◆ What you will do
Go through the records below line by line. Count the lines with "pose" and give the count alone.

◆ Material provided

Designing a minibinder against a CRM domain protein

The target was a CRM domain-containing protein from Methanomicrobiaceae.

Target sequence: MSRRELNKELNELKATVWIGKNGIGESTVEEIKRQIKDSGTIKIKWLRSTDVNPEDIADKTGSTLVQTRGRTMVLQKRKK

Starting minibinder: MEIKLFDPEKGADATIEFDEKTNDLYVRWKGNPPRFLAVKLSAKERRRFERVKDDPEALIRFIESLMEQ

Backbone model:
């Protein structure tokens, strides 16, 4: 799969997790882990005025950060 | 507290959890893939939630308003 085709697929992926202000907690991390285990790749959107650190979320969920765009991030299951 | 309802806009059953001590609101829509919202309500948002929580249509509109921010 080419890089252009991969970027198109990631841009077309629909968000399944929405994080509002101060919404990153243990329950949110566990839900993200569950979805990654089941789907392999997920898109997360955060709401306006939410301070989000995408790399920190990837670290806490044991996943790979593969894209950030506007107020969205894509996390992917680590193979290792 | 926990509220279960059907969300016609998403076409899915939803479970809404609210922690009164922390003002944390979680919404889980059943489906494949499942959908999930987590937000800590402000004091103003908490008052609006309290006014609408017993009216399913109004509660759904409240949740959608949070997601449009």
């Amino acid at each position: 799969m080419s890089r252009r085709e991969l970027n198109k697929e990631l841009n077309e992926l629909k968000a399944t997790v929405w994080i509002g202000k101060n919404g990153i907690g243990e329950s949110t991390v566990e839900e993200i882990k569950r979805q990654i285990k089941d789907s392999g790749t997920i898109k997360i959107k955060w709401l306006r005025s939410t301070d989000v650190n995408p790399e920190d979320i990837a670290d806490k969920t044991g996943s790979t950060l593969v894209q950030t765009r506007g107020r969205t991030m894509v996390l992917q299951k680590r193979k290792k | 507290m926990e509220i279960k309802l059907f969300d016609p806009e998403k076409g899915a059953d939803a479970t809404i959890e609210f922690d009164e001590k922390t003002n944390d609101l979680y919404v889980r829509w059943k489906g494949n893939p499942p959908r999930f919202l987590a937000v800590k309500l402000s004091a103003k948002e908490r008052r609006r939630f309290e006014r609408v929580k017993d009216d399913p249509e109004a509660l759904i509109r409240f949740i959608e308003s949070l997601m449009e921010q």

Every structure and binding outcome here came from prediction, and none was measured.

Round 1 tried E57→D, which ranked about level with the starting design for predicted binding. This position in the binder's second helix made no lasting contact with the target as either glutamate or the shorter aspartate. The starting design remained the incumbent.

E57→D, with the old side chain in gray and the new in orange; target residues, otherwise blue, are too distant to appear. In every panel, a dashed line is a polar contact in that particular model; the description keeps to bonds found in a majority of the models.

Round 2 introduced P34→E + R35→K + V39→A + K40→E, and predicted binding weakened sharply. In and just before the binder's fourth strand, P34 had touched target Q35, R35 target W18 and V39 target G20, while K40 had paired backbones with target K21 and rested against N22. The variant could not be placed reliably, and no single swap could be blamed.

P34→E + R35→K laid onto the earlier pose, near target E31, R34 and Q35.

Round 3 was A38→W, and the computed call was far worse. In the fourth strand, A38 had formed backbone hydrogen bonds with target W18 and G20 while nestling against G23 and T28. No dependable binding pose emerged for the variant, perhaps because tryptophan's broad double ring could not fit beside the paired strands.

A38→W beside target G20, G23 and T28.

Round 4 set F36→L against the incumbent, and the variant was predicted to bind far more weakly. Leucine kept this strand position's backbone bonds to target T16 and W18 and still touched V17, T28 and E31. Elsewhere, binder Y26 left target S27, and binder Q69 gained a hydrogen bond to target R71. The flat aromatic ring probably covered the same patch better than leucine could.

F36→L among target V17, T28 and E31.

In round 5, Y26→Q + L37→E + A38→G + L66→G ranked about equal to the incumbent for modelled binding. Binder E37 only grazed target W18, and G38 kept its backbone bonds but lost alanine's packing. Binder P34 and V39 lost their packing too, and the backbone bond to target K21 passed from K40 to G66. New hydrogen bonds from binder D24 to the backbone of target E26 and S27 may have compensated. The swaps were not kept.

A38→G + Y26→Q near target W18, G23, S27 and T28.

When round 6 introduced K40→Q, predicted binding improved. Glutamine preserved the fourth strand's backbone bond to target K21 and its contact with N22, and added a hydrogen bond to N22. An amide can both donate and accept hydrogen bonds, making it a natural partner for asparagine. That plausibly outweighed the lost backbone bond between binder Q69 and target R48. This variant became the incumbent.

==

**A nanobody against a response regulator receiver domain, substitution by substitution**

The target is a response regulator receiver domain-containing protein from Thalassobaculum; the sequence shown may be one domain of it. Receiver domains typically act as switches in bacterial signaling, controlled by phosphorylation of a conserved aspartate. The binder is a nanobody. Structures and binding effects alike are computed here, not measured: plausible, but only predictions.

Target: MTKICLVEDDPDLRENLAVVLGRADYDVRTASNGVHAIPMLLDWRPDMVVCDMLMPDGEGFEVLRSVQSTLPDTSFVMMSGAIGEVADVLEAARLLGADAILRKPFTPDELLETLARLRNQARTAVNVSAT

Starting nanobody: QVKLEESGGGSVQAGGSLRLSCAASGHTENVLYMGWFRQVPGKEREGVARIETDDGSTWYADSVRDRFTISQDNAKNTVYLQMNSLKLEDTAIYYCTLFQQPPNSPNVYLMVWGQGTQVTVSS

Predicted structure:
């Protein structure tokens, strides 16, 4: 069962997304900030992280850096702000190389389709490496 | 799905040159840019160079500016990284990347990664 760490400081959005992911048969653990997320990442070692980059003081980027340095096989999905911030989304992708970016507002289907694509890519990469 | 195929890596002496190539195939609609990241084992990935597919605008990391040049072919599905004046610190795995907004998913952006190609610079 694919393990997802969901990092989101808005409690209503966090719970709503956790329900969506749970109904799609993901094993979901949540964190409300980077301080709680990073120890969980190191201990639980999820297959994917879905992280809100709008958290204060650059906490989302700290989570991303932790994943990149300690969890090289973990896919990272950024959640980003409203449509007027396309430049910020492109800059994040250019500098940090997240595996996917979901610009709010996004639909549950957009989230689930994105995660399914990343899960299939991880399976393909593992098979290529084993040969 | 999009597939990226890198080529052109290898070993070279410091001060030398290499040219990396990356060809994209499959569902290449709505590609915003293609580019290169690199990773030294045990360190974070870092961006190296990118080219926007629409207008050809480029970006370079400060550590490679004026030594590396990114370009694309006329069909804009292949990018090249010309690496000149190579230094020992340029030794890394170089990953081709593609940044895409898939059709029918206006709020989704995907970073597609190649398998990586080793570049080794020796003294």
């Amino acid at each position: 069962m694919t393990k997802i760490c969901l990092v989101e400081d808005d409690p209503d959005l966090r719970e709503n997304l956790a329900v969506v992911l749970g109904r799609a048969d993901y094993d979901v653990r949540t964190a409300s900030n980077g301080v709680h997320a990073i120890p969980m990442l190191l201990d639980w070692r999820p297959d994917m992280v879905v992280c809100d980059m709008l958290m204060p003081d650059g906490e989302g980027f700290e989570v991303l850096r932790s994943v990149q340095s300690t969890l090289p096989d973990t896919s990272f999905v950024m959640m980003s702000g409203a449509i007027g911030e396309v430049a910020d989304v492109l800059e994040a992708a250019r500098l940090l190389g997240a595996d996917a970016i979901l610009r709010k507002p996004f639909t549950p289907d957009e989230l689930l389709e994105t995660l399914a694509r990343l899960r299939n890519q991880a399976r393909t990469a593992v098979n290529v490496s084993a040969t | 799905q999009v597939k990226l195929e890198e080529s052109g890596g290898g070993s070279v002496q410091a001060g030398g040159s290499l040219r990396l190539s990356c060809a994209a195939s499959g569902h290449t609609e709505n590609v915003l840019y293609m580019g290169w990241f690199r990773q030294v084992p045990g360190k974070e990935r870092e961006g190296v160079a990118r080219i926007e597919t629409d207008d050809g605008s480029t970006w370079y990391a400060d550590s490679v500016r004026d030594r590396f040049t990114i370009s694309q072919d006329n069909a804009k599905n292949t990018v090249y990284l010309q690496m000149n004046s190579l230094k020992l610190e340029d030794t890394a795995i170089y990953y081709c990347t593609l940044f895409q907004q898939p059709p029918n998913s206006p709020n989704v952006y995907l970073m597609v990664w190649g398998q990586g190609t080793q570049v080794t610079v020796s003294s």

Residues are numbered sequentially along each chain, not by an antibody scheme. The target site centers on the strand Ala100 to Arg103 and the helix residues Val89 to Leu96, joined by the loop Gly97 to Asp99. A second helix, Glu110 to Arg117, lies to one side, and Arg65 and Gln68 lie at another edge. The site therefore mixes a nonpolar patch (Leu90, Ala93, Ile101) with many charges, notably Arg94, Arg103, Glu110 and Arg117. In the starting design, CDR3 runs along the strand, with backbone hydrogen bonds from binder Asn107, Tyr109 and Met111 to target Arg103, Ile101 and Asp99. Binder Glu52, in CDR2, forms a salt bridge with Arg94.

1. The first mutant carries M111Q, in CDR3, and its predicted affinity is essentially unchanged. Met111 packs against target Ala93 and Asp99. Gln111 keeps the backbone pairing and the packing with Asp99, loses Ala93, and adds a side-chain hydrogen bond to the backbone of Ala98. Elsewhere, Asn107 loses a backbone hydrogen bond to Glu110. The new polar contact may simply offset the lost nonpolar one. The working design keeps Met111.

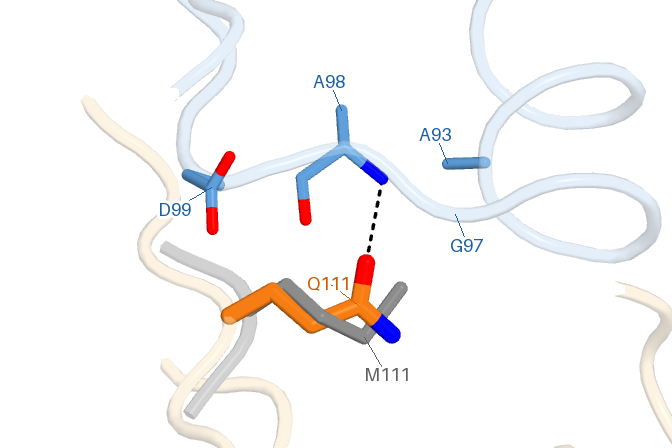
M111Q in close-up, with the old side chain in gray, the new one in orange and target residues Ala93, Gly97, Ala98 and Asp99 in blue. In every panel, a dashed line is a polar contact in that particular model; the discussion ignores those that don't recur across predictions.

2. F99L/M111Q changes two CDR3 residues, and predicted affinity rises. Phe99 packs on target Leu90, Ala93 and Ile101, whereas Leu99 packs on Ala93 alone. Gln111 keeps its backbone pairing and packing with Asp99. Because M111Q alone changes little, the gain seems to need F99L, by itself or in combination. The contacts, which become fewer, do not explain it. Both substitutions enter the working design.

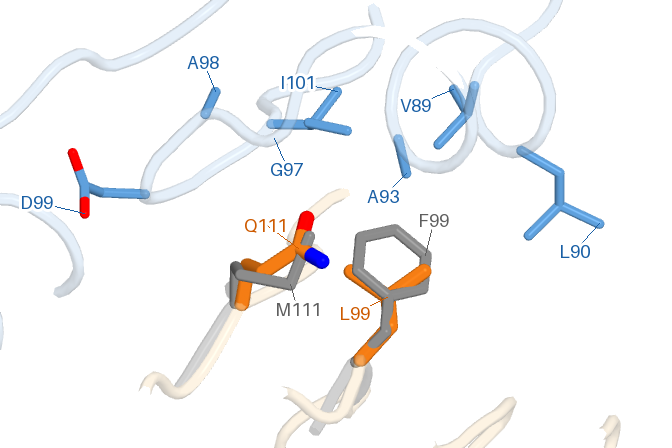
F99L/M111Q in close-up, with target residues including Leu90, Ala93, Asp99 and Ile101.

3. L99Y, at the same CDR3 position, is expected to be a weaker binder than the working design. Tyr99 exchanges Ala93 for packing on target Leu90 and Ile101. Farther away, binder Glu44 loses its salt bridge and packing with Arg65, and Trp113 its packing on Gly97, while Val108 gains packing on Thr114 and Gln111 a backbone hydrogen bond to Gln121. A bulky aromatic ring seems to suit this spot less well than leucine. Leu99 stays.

...

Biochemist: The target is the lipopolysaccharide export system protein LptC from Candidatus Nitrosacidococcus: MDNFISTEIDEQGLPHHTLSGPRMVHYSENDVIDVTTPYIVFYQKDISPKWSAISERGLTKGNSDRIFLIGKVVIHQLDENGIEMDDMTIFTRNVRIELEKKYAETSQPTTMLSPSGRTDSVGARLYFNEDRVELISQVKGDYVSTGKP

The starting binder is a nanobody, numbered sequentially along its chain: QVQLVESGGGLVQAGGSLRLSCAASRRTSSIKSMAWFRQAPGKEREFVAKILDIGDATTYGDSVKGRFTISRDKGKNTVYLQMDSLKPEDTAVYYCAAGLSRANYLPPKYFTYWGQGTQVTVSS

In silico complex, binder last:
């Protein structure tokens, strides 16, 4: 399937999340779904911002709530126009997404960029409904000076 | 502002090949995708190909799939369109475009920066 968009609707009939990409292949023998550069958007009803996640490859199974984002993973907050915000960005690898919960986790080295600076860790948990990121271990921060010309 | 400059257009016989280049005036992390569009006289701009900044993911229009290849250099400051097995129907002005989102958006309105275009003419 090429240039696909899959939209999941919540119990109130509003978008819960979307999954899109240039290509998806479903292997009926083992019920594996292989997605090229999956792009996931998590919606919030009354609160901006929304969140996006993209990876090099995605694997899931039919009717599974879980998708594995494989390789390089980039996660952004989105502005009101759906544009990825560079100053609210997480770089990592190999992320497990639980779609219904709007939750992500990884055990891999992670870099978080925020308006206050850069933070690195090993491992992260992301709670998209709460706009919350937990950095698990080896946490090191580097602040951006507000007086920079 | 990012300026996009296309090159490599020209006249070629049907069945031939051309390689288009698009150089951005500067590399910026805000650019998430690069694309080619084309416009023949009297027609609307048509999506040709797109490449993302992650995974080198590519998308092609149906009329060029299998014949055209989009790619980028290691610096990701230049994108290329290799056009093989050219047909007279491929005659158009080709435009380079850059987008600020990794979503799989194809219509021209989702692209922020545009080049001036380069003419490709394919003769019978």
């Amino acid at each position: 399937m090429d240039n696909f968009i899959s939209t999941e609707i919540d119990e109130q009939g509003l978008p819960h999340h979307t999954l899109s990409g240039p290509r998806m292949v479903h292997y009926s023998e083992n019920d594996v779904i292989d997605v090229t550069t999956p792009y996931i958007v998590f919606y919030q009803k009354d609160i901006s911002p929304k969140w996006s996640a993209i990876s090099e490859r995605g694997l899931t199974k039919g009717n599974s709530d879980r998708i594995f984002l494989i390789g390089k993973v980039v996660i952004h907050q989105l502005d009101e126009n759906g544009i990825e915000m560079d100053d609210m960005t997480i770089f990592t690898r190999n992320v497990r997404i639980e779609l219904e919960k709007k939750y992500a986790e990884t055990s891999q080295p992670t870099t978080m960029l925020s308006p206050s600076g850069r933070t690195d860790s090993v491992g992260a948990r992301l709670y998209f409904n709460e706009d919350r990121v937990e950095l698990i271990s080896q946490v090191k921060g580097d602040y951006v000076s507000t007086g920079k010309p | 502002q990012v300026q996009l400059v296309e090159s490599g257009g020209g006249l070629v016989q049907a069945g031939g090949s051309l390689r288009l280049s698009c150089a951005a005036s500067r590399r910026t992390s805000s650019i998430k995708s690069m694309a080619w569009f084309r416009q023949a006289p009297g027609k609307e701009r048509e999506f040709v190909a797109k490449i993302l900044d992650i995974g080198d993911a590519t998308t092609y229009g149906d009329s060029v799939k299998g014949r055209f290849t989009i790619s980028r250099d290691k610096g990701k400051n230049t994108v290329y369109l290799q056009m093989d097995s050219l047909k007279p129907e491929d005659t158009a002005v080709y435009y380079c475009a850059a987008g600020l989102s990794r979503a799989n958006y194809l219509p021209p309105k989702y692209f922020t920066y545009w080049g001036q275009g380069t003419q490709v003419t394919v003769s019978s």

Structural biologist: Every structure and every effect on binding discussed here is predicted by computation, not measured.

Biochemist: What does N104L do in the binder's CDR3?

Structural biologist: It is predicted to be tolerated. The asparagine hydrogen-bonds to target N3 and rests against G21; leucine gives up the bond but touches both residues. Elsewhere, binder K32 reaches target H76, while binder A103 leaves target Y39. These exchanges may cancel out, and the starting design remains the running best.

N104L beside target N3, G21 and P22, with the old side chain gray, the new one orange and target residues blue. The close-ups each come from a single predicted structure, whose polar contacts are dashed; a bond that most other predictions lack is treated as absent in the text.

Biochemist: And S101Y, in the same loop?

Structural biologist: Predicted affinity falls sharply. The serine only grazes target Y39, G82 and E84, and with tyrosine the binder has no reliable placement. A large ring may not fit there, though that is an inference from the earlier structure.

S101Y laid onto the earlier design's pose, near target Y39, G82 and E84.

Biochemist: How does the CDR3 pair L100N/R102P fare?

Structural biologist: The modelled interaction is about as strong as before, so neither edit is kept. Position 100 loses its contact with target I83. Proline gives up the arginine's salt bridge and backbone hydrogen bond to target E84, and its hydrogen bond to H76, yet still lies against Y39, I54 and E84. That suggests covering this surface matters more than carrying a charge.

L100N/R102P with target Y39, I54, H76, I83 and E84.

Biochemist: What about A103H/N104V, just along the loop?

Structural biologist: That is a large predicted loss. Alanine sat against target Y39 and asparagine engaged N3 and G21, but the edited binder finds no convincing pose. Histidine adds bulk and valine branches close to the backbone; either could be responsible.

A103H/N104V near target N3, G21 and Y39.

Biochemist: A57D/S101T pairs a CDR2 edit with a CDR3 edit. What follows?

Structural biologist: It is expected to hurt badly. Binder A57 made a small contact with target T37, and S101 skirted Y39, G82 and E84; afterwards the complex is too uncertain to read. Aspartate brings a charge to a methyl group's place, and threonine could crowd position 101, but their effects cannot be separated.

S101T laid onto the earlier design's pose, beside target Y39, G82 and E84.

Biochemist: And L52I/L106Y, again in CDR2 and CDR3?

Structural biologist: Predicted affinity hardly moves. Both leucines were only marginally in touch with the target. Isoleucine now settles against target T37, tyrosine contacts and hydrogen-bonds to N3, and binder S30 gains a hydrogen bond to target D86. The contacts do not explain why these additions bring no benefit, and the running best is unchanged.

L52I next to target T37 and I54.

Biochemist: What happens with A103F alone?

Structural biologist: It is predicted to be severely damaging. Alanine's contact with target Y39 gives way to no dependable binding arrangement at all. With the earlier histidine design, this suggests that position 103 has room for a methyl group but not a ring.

◆ Task solution
5